At length he took whatever bait it was that they were dangling and got up from the table. Hitching up his pants and puffing out his skinny chest, he sauntered over to the only female in the hall.
“I got a pain,” he said.
Vecque had seen him coming and had prepared herself. She pointed out that she was eating. “I'll be happy to take care of you when I'm done.”
“Happy” was pressing the point, and she congratulated herself on sounding so convincing and remaining so composed. The boy glanced back at the other men, looking to see if he'd completed what was required of him. Fat chance. They were watching him like hawks. Apparently, he'd just begun.
He turned back to Vecque. “This thing won't wait.”
She closed her eyes and counted, praying that when she opened them, he'd be gone. It was such a pleasure to be eating. The food, at long last, tasted good again.
“I'll be finished soon,” she said. “Fifteen minutes. Let's do it then.”

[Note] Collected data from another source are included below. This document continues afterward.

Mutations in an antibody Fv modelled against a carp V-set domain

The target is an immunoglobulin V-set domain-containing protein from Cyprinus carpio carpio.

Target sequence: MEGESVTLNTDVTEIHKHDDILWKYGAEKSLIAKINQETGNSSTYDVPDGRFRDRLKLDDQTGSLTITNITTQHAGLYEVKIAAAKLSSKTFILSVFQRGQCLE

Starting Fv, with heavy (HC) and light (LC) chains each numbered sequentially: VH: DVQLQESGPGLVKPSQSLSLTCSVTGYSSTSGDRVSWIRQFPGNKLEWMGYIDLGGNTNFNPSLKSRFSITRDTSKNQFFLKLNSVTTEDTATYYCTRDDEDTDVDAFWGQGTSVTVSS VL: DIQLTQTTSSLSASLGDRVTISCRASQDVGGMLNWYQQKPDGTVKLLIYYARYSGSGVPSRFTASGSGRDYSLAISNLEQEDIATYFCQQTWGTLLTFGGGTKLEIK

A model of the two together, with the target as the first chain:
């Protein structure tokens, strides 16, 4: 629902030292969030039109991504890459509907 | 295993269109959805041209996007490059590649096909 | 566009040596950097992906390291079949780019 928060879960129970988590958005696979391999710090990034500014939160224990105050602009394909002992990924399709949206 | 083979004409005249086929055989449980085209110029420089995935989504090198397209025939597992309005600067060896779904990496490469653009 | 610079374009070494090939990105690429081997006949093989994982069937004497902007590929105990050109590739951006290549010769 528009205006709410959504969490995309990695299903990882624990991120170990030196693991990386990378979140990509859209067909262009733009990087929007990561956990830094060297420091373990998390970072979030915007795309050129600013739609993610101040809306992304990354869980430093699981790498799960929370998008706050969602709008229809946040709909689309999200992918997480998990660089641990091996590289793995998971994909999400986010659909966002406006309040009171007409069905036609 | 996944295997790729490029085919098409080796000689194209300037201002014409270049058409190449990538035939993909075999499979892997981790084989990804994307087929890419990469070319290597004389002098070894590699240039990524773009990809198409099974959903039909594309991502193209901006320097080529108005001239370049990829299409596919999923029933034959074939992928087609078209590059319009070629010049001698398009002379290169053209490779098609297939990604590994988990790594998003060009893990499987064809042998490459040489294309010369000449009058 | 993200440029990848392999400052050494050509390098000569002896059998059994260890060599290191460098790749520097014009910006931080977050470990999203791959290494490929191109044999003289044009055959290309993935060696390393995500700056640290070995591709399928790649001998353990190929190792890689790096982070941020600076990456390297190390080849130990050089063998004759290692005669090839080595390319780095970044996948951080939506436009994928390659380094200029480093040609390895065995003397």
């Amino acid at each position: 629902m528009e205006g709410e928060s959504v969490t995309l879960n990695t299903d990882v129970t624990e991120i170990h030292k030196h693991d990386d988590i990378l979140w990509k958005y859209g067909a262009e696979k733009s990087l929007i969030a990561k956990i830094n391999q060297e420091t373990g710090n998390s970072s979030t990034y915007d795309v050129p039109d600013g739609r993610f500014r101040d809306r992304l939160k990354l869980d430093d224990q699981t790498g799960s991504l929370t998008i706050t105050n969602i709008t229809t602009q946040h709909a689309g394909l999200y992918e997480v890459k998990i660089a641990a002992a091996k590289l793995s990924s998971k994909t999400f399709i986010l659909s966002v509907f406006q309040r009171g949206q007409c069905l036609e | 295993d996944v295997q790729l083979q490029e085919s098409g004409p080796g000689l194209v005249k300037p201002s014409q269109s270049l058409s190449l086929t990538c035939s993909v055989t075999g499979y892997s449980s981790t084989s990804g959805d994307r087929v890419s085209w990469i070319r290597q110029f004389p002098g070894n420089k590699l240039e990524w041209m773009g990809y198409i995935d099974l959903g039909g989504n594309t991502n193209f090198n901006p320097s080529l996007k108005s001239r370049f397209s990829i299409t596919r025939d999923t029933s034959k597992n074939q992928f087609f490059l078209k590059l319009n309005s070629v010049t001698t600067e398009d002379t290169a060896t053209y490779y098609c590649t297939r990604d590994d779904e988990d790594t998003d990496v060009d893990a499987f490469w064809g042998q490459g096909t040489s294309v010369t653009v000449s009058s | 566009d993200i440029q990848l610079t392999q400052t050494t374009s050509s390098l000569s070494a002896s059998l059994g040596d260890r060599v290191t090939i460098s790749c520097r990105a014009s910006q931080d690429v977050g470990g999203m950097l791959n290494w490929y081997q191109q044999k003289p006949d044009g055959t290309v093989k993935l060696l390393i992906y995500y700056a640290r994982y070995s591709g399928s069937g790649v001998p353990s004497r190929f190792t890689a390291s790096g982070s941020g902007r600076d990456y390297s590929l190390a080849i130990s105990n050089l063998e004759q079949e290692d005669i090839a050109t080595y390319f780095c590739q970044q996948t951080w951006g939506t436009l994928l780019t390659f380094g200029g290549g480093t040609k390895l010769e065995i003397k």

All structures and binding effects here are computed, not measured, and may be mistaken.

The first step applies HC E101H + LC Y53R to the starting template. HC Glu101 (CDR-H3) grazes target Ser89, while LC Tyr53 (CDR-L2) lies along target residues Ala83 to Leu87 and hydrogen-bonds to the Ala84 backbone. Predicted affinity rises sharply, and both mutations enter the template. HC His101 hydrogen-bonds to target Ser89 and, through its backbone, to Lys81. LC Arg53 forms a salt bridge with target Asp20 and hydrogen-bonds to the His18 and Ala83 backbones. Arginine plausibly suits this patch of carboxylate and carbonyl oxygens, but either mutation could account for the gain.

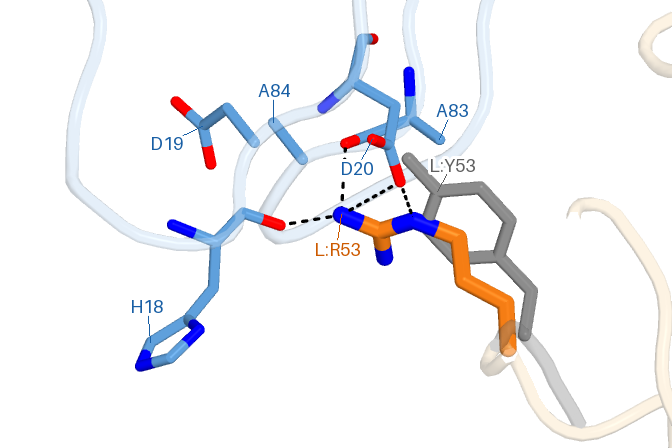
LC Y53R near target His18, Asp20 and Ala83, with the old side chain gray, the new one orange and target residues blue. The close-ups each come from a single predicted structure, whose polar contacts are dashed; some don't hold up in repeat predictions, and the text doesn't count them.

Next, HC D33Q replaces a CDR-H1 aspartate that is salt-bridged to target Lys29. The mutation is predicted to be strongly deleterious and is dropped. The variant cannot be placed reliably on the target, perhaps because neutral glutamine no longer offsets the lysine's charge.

“It can't wait that long.” The drinks had made him unsteady on his feet, and he braced himself against the table edge. “It's urgent.”
“Urgent, is it?”
“Yes.” His voice had taken on a nasal whine.
She sighed. “I see.”
The only area where a healer had any say, the only one where his or her word came close to being law, was in healing. Except in emergencies, patients were not treated outside the healing room. There were good reasons for this, and it was a rule that humans didn't challenge. After looking him up and down, Vecque returned her attention to her plate, where a juicy cutlet sat begging to be eaten. Deftly, she sliced a piece and lifted it to her lips. In her book, initiation into manhood was no emergency. And she hated it when people whined.
“It'll wait,” she said.
“It won't.”
She placed the slice in her mouth and started chewing. Closed her eyes and savored its rich and aromatic taste. Next to her the boy hovered like a bird afraid to land. Tensions rose.